The example of Choice Hotels and The Thief underlines his point. In 2012, Choice Hotels engaged a firm to develop a name, logo and design for their new hotel on Tjuvholmen in Oslo. The name The Thief was creative and exciting, in view of the place name and the fact that there has been a prison on the site (which also gave rise to the name Tjuvholmen, literally 'Thief Island').

Choice Hotels thought it was an exciting suggestion, but wanted to test it on a selection of partners and 'gold card customers'. One of these gold card customers was in an office share with a person who, on the same day that the survey was sent out, registered the name 'The Thief' as a trademark under 'hotels and restaurants'.

He told the newspaper VG, through his lawyer, that he came up with the name as long ago as 2009. He had started working on a hotel concept at the ideas stage, which he called The Thief.
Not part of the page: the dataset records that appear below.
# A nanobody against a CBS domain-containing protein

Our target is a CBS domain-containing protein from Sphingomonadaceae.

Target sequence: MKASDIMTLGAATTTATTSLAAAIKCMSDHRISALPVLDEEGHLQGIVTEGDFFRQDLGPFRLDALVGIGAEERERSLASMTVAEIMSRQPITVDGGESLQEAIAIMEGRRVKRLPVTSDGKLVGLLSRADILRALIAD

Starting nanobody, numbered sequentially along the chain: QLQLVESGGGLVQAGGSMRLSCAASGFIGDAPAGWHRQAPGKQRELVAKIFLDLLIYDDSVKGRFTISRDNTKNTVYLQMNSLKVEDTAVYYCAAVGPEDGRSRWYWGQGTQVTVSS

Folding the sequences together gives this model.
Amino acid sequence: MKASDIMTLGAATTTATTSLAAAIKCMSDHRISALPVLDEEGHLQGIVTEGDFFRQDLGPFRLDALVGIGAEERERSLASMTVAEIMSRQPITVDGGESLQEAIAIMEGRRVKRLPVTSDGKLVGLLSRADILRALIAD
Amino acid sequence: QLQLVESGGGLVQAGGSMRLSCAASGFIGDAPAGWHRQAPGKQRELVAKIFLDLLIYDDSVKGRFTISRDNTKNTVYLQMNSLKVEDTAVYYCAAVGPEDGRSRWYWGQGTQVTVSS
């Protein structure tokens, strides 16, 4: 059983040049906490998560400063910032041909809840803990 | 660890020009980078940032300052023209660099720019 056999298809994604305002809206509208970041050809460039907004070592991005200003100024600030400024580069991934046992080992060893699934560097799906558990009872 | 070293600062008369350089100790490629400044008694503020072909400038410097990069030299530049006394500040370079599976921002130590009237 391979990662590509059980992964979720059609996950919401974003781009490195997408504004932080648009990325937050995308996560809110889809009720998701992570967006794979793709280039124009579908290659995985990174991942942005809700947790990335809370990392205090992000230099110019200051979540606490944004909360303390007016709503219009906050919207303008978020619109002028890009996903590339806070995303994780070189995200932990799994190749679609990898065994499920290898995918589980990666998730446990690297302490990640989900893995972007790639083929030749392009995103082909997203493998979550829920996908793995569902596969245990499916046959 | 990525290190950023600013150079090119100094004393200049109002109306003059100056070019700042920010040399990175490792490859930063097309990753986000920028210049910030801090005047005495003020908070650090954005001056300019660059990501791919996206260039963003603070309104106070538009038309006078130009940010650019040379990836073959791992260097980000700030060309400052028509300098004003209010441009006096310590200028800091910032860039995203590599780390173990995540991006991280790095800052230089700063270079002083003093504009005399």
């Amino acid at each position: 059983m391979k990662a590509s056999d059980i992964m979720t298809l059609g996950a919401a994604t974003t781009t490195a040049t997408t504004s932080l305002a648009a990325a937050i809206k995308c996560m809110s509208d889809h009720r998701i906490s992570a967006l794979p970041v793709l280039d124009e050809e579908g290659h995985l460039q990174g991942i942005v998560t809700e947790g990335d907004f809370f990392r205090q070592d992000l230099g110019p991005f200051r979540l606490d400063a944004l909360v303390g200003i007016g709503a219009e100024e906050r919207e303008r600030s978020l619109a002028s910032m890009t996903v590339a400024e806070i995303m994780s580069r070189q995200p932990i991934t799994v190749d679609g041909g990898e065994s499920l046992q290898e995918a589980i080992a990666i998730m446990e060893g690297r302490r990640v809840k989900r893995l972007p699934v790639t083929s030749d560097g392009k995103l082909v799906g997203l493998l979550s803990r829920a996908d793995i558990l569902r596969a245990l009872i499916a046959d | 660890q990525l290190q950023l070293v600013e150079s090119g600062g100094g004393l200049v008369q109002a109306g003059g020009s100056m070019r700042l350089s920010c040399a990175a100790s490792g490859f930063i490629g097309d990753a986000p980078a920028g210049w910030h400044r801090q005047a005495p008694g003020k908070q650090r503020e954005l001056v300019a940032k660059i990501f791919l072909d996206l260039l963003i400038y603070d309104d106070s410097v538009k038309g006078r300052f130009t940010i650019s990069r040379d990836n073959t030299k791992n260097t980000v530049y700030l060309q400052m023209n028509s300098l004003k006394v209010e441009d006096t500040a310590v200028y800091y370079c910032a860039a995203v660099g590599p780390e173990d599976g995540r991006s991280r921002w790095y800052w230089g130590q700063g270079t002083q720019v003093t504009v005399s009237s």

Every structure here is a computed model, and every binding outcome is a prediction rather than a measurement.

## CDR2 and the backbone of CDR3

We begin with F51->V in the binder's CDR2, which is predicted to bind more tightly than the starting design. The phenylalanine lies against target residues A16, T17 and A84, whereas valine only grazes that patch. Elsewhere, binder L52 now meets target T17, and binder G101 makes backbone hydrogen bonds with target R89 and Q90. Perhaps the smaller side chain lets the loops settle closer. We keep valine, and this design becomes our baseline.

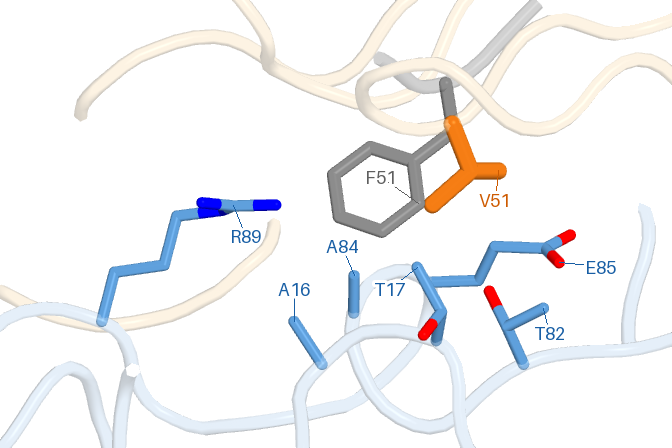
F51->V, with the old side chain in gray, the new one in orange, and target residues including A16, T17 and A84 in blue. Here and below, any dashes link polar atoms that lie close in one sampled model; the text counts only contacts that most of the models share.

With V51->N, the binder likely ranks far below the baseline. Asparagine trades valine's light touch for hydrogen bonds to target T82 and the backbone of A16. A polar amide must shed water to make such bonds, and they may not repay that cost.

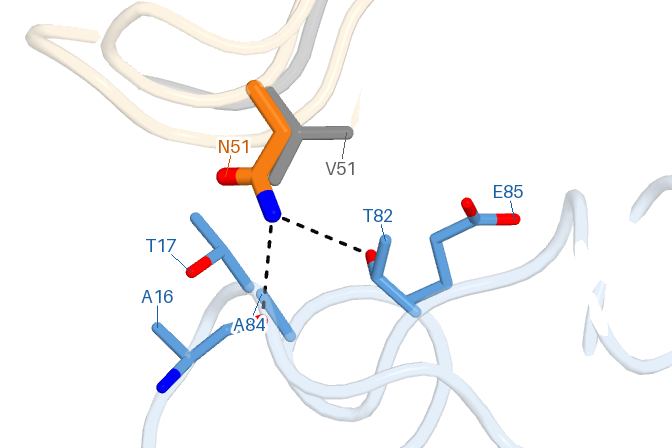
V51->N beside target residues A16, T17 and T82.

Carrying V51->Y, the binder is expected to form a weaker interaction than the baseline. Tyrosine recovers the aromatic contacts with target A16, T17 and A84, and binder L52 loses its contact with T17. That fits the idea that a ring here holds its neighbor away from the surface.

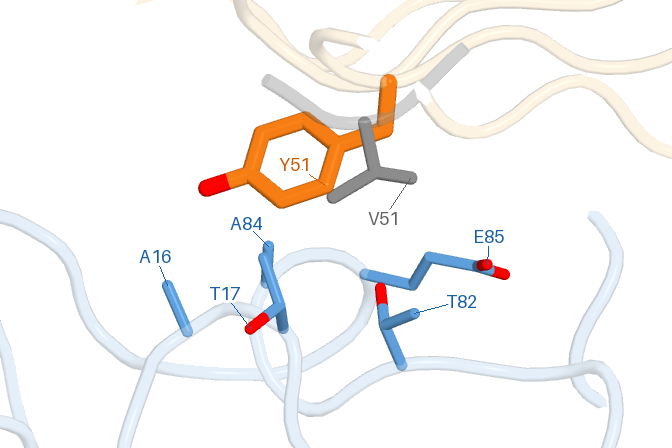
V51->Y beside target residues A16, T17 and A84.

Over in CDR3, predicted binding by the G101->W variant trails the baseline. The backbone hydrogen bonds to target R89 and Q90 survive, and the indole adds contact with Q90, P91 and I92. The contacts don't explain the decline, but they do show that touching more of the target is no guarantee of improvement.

The origin of the name was that he had plans to 'steal' customers from large hotel chains.

After Choice Hotels became aware of the trademark registration they immediately contacted their lawyer, who warned that the case would be taken to court if the registration was not deleted.

After several rounds of negotiations heavily reported in the press, the parties finally reached a settlement at the end of the summer under which Choice Hotels paid the man NOK 250 000 to take over the trademark.

Timing is important

Henrik A. Christensen from the law firm Ro Sommernes DA, the lawyers who act for the Choice chain, says that they normally choose a name that is not subject to such restrictions before it is registered. Stricter routines have since been implemented internally.

Professor Helm views this in a historical perspective, drawing parallels with cases when the Internet came into widespread use in the late 1990s. Many companies had not yet registered domains in their names, and Telenor, SAS and Gjensidige were just some of the companies that had to pay a relatively dear price to extricate themselves from a situation in which others registered domains with their brand names and in some cases used them actively to harm the companies.

"In such cases the law often takes time to catch up. Today a company will generally be able to claim control of a domain that is associated with its trademark-protected name. The case of Choice and The Thief shows the law has now come a long way with regard to such open naming processes. It will quite clearly be advisable for companies to start safeguarding their intellectual property rights (IPR) early on, before they use an open innovation process."

Early legal advice

Linn Elisabeth Dølvik, a lawyer at Ro Sommernes who works in the area of IPR, stresses the importance of involving the right legal advisers as early as possible in the process.

"We are often not called in until a conflict has arisen. The processes then become far more complicated. Registering a name as a trademark is a simple process, and costs virtually nothing. And after registration you have five years to start using it," she says.

Need to develop routines

Professor Hem believes the law firms that work with IPR need to develop and establish strategies and routines that also safeguard their customers' intellectual property rights in processes with open innovation.

"This need not be just in the choice of name or design, it can just as well be linked to 'focus groups' that test out new ideas or a further development of existing patents, products or services," he says.

Some businesses also use their customers in idea-generating processes. The actual seed for a new product or a new service then comes from the customer. "Such processes are complicated to manage, purely in terms of rights. Awareness of rights quite simply has to be there from the outset. And it is always the company that is responsible for everything being done correctly."

Deserving of praise

Hem does not have an opinion on who was responsible in the case of Choice Hotels and The Thief.

"I would, however, like to comment that the hotel chain ought to have contacted and entered into a dialogue with this person first. Regardless of whether he had the idea before he became aware of the hotel chain's choice of name, or whether he exploited a loophole in the legislation to beat them to the line, he contributed to raising awareness among both businesspeople and lawyers of the importance of making an early start and having a well thought-out IPR strategy from the outset. He deserves praise for that."